Collected data:
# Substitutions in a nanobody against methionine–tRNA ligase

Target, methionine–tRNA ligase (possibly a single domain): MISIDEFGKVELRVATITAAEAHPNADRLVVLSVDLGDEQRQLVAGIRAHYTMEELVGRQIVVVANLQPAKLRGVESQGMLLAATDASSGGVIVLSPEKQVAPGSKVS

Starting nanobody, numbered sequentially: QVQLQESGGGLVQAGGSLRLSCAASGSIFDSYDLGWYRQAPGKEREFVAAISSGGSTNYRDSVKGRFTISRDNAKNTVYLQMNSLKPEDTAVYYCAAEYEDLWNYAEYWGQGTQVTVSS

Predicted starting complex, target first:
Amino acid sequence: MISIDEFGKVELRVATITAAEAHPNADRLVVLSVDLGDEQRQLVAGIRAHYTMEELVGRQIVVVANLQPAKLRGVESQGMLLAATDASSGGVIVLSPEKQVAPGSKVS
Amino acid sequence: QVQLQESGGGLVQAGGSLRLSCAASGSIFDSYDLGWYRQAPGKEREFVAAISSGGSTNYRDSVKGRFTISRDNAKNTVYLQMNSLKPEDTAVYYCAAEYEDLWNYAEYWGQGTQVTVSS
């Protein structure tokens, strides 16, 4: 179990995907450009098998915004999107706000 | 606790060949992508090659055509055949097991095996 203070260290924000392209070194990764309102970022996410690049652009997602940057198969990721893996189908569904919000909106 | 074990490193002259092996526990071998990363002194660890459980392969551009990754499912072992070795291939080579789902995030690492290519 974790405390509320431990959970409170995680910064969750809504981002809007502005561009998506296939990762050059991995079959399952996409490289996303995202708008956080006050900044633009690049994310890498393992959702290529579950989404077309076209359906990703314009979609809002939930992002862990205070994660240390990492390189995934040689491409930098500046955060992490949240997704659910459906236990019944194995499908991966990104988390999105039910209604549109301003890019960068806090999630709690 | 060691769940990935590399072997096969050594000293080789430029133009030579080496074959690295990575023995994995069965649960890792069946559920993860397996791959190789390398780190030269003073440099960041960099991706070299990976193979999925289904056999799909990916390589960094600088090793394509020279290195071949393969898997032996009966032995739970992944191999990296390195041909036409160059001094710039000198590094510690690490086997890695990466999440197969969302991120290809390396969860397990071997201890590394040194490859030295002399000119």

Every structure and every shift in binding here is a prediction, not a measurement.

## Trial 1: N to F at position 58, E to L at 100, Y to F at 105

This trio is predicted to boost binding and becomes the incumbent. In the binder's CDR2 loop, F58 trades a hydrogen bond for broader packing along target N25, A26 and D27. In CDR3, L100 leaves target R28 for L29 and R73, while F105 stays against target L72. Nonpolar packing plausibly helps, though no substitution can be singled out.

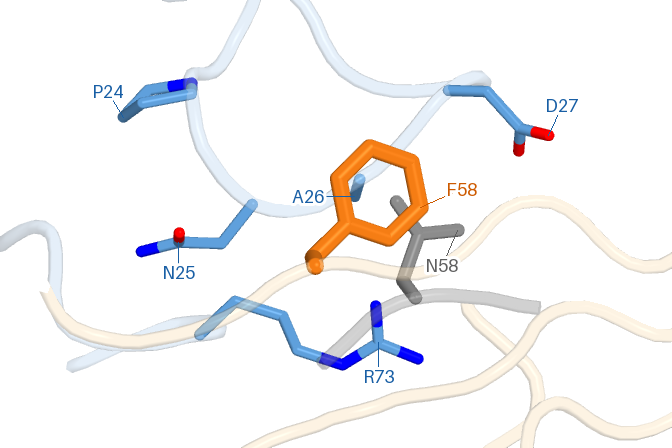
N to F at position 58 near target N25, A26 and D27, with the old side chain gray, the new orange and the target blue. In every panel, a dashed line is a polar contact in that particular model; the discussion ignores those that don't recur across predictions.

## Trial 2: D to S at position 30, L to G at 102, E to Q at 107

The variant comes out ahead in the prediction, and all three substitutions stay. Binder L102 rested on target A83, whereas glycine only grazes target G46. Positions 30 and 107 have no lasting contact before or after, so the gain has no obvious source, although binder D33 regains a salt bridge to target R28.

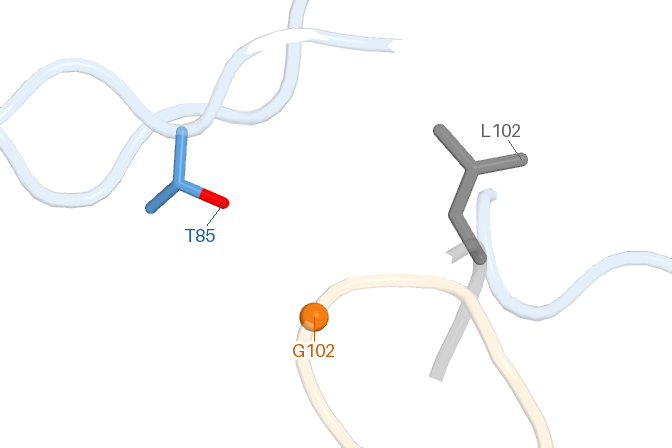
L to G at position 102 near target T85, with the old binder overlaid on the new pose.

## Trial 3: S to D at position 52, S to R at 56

> _Task item_: Each line from the one containing "## Trial 1: N" through the end of the records above is to be retyped exactly, with the pictures omitted and nothing added.

> _Answer to the problem_:
## Trial 1: N to F at position 58, E to L at 100, Y to F at 105

This trio is predicted to boost binding and becomes the incumbent. In the binder's CDR2 loop, F58 trades a hydrogen bond for broader packing along target N25, A26 and D27. In CDR3, L100 leaves target R28 for L29 and R73, while F105 stays against target L72. Nonpolar packing plausibly helps, though no substitution can be singled out.

N to F at position 58 near target N25, A26 and D27, with the old side chain gray, the new orange and the target blue. In every panel, a dashed line is a polar contact in that particular model; the discussion ignores those that don't recur across predictions.

## Trial 2: D to S at position 30, L to G at 102, E to Q at 107

The variant comes out ahead in the prediction, and all three substitutions stay. Binder L102 rested on target A83, whereas glycine only grazes target G46. Positions 30 and 107 have no lasting contact before or after, so the gain has no obvious source, although binder D33 regains a salt bridge to target R28.

L to G at position 102 near target T85, with the old binder overlaid on the new pose.

## Trial 3: S to D at position 52, S to R at 56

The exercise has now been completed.